Старичок выругался и заковылял к выходу, бормоча что-то про себя. Совсем как мамаша Коукер. Только шеей двигал иначе. Не как змея, а как черепаха. Я захлопнул за ним дверь и наложил засов. Потом измерил пол. Двадцать пять в ширину. Стены крепкие, как саркофаг фараона. Взглянул на восточную стену и увидел на ней картину. Лучшую из всех, что написал. Двадцать пять на сорок. Голова пошла кругом. Многовато для старых мозгов! Я сел и рассмеялся. Потом расплакался. Ах ты, старое помело! Вот ты и прибыл в гавань. Получил все, что надо. Сначала замысел, а теперь стена. Господь Бог тебе улыбнулся. Иначе говоря, тебе повезло. Дважды повезло. Образы лезли из меня, как змеи из яйца. Коукер и Сара, Лоли и Черчиллева шляпа, белое, красное, синее, ноги, руки, зады и что-то большое черное, напоминающее по форме карту Исландии, с белым овальным пятном в северо-восточном углу. Бог его знает, что оно означало. Ладно, потом разберусь. Но это темное пятно, сочетаясь с красным, приводило меня в восторг. Господи Боже мой, сказал я себе, только бы успеть, прежде чем какой-нибудь идиот начнет толковать мне о публике, деньгах или погоде. И я вынул краски и сделал эскиз на стене. Четыре на три.

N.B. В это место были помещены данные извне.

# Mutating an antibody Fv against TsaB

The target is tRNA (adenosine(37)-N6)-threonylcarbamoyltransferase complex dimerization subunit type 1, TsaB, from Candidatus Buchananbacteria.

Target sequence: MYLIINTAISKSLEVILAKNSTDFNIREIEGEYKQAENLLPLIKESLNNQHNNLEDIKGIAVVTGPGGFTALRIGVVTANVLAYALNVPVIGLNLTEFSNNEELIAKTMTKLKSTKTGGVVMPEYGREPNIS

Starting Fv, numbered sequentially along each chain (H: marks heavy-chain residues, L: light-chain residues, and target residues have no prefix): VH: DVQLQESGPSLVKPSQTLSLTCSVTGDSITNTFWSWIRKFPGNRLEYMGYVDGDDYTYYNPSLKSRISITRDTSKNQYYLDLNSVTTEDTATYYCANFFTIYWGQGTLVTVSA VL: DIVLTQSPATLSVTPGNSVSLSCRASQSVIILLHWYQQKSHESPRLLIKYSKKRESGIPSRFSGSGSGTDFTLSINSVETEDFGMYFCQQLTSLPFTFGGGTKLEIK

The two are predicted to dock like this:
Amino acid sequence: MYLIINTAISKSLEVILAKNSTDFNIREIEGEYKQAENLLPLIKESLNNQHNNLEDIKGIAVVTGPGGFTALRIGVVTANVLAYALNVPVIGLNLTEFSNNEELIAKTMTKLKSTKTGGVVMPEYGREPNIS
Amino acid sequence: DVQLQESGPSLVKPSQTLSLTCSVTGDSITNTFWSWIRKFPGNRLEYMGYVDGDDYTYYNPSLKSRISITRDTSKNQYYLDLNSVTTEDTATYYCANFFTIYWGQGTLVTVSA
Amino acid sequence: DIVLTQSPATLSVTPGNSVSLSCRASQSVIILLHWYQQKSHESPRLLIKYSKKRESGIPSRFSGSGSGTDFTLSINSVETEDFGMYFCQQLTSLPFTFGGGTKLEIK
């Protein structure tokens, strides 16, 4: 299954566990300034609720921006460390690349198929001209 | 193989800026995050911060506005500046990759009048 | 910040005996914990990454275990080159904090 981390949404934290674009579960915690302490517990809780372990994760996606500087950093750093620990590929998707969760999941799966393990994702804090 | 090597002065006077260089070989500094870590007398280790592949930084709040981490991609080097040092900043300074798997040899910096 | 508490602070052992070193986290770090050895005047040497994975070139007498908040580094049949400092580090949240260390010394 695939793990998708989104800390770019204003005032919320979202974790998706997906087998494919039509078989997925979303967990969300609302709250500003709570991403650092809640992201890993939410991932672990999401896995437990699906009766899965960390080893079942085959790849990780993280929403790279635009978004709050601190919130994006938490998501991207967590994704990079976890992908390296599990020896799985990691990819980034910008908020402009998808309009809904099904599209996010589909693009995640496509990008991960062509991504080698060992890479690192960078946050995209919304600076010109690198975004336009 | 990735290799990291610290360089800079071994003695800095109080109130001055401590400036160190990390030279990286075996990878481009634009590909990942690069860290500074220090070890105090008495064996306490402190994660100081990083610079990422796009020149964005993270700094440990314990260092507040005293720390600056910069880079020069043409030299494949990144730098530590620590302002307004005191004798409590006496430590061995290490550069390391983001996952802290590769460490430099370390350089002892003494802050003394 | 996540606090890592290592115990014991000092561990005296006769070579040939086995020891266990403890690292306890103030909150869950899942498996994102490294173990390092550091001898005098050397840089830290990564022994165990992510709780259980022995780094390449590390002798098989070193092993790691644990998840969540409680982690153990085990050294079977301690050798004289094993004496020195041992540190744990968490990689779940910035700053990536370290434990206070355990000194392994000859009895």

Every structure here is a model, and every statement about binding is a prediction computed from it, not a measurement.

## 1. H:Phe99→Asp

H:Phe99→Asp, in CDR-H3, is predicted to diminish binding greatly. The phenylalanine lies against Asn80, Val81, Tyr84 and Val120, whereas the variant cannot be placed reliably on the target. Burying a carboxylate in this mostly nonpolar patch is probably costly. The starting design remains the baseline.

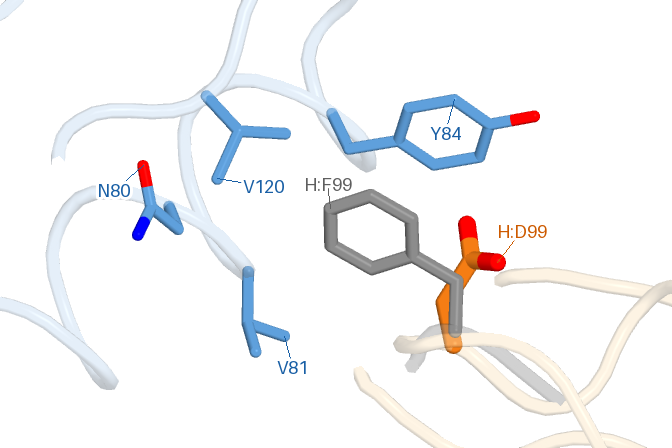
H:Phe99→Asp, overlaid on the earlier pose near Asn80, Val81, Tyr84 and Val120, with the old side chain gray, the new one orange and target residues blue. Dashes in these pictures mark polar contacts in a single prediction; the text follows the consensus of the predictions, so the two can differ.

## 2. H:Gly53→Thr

Одно дело представить себе картину, другое — написать ее. Но на этот раз у меня почти сразу получилось. Без пробелов и пустот. Судя по эскизу, все пространство заполнялось. Но и это, как знает каждый художник, занимающийся росписью, только начало. Потому что та же линия, которая в миниатюре пружинит и играет, как натянутая струна, на стене может омертветь и обвиснуть, как завязка от фартука. И тот же рисунок, который на конверте выглядит сочно и живо, может оказаться плоским и скучным, как воскресная афиша, стоит дать его в натуральную величину.